Nazanin Zaghari-Ratcliffe and daughter Gabriella.
Nazanin Zaghari-Ratcliffe and daughter Gabriella. Photograph: Free-Nazanin/Facebook

While we’re talking great producers, here’s Ceri Thomas, chief producer on the Today programme between 2006 and 2012, before he moved to Panorama and, for the past few years, Tortoise Media. Now Thomas has turned reporter-presenter, for Nazanin, a five-part Radio 4 series that explains the background to Nazanin Zaghari-Ratcliffe being held hostage in Iran. Unsurprisingly, Thomas is excellent. His opening salvo, about how ordinary people can get caught up in world events, has stayed with me: “It’s as if the scenery steps forward and engulfs us.” He explained everything: the debt that the UK owes to Iran; why it’s hard to pay it; how decisions taken before Zaghari-Ratcliffe was even born are now being played out, with her as one of the pawns. He was especially good on political will: Jeremy Hunt talked about how close he got to getting Zaghari-Ratcliffe out, before he failed. God, this is heartbreaking stuff. “The state is the coldest of cold monsters,” said Thomas.

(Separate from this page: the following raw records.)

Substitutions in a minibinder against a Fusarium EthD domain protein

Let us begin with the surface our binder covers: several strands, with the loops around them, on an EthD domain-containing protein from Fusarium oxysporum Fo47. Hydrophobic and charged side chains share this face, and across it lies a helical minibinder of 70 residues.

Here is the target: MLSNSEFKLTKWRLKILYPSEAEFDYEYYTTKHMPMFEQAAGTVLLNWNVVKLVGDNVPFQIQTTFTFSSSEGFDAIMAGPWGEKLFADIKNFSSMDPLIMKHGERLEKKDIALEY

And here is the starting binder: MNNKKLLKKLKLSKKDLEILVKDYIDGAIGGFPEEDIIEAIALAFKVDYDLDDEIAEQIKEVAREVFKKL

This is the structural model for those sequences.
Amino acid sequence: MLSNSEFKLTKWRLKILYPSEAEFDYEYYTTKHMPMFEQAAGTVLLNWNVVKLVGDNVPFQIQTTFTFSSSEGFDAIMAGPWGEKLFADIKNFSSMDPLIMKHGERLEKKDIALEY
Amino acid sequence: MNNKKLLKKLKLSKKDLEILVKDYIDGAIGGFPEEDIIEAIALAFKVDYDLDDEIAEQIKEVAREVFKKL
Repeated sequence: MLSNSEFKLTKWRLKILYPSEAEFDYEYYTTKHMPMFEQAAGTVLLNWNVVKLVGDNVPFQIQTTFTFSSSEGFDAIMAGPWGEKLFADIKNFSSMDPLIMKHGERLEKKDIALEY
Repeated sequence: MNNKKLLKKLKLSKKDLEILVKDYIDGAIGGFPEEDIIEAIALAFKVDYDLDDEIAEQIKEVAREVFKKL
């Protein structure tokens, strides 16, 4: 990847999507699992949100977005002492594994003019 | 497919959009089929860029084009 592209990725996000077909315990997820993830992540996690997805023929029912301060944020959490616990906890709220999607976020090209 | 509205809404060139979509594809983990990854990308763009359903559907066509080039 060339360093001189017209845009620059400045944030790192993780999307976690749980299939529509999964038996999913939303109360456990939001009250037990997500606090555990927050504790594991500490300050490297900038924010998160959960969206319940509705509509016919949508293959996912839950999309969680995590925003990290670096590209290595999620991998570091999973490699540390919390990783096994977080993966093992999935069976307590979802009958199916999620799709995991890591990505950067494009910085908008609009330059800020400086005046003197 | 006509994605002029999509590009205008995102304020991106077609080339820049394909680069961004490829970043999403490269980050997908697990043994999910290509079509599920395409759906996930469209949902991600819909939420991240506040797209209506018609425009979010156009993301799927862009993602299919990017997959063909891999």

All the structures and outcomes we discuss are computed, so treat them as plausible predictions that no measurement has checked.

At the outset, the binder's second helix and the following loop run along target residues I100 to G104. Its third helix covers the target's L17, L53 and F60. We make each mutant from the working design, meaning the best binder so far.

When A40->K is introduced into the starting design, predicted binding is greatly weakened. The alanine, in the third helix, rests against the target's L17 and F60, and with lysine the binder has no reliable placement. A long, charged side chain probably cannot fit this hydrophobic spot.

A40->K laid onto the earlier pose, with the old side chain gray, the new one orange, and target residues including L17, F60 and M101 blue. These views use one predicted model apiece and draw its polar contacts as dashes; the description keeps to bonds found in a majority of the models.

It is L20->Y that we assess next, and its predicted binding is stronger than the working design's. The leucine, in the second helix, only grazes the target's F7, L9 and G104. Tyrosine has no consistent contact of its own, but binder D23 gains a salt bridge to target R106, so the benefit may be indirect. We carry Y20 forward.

Shaun Keaveny, one of those presenters who fell victim to a controller reshuffle, has been busily continuing his audio career. I mentioned last week that he’s set up an internet “station”, Community Garden Radio, where he broadcasts live for two hours every Friday. If you join his Patreon for £4 a month, you get the station and also a podcast, Creative Cul De Sac, as well as Keaveny’s regular blogs and musings. (This on top of another, free-to-access podcast, about festivals: The Line-Up. He’s working hard.) The radio shows are very Keaveny, meaning: packed with familiar music (Jarvis, the Style Council, Blur), plus funny little features: Lost and Found, Wedding Playlist (something old, something new etc). The plan is eventually to have callers, said Keaveny on Friday, but not immediately: “The shoes are new. They’re still a bit squeaky and rubbing at the back.”

Shaun Keaveny.
‘Working hard’: Shaun Keaveny. Photograph: John Phillips/Getty Images

In Creative Cul De Sac, Keaveny and his guest explore their unrealised ideas, the ones written down but never used. After Keaveny’s somewhat rambly opener, his conversation with Greg James, his first guest, was great. James spoke about why most of his ideas are radio ones, rather than anything else: “The listeners, they come back with the other half.” Just as in 5 Live Drive. And it is listeners that Keaveny is gradually building. It may take a while, but you feel he’ll get there.